> **Required action**: In the records below, find the line with "## Around target" and the line with "The predicted effect of"; return exactly those lines and every line between them.

** Opening Given records block **

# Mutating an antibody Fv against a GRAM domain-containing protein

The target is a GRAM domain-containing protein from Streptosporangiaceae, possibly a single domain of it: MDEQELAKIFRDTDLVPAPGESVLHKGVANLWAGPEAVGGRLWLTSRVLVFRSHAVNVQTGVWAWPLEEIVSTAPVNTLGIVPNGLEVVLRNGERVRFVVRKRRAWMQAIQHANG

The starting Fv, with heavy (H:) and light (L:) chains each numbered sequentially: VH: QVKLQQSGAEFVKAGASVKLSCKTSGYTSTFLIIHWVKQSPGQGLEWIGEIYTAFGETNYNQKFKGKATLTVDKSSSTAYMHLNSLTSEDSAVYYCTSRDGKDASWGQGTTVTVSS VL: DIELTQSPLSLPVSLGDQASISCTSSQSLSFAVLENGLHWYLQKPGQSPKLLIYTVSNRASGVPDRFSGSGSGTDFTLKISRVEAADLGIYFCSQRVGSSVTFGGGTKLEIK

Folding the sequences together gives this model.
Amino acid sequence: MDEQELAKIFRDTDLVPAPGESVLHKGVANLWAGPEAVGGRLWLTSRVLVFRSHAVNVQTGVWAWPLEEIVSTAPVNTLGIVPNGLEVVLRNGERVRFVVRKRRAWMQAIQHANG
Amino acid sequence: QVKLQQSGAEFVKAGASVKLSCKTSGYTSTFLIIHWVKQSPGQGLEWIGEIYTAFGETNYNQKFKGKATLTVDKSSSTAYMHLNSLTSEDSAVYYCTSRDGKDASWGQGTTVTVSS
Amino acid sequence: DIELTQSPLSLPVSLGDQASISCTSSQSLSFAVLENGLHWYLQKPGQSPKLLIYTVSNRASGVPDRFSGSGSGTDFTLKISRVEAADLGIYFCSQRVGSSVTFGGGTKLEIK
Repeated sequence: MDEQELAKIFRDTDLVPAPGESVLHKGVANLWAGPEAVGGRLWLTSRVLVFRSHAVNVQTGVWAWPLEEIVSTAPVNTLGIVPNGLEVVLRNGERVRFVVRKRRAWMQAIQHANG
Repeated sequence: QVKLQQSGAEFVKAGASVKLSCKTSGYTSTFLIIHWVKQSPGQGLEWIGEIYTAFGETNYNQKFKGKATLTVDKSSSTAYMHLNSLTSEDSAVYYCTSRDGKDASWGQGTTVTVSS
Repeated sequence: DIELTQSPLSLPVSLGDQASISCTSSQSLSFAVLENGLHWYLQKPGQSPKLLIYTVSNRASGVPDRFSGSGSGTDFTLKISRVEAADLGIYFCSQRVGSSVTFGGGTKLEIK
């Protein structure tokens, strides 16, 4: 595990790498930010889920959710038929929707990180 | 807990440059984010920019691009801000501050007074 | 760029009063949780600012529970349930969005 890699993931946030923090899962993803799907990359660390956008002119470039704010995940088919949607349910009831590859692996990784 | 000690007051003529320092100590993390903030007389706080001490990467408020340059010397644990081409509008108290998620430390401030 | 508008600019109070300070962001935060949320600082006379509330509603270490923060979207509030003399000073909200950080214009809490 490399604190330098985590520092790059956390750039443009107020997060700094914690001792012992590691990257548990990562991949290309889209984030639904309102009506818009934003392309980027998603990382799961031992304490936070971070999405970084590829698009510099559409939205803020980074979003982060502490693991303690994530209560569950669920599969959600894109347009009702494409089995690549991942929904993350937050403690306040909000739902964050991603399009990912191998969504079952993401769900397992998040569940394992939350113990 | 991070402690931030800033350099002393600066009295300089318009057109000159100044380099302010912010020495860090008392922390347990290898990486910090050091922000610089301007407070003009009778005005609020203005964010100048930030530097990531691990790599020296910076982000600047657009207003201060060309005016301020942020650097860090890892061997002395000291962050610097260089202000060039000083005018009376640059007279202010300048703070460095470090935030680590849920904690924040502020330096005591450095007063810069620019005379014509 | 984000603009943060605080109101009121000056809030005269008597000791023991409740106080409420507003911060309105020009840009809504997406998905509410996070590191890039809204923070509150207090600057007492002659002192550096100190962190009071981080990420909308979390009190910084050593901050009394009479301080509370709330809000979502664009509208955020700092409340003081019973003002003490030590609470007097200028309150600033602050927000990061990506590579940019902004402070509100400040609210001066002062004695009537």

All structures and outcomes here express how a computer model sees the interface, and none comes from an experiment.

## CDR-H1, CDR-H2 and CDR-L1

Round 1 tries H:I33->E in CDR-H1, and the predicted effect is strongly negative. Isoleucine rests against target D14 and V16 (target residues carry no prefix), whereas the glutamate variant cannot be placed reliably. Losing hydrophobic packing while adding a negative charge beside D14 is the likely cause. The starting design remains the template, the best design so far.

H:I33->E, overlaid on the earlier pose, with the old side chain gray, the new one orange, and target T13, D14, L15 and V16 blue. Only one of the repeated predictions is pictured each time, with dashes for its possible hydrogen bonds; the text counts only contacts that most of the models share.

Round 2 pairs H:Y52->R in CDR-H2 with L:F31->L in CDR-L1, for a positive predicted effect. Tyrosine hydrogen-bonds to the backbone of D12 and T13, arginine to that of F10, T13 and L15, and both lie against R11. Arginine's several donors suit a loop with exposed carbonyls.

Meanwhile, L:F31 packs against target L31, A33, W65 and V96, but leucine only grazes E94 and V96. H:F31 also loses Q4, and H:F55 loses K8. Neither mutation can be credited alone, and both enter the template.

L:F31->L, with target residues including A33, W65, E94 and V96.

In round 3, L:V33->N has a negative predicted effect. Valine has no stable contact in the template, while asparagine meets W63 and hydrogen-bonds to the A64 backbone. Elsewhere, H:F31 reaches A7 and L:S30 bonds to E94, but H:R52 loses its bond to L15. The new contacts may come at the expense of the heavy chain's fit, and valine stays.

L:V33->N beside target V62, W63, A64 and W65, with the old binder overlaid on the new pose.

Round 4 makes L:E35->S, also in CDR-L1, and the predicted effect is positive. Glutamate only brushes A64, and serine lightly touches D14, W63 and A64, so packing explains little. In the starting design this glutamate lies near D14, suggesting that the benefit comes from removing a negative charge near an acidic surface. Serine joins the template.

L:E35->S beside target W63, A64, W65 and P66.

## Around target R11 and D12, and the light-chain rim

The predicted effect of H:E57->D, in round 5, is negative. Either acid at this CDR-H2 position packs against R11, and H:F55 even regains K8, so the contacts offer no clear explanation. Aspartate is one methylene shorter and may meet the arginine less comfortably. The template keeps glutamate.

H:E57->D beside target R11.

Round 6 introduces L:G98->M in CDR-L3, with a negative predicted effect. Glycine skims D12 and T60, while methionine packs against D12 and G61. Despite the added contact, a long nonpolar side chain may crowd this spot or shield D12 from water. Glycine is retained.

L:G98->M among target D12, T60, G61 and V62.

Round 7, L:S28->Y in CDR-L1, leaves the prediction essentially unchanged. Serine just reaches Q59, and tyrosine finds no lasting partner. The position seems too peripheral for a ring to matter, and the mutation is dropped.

** Closing Given records block **

> **Task response**:
## Around target R11 and D12, and the light-chain rim

The predicted effect of H:E57->D, in round 5, is negative. Either acid at this CDR-H2 position packs against R11, and H:F55 even regains K8, so the contacts offer no clear explanation. Aspartate is one methylene shorter and may meet the arginine less comfortably. The template keeps glutamate.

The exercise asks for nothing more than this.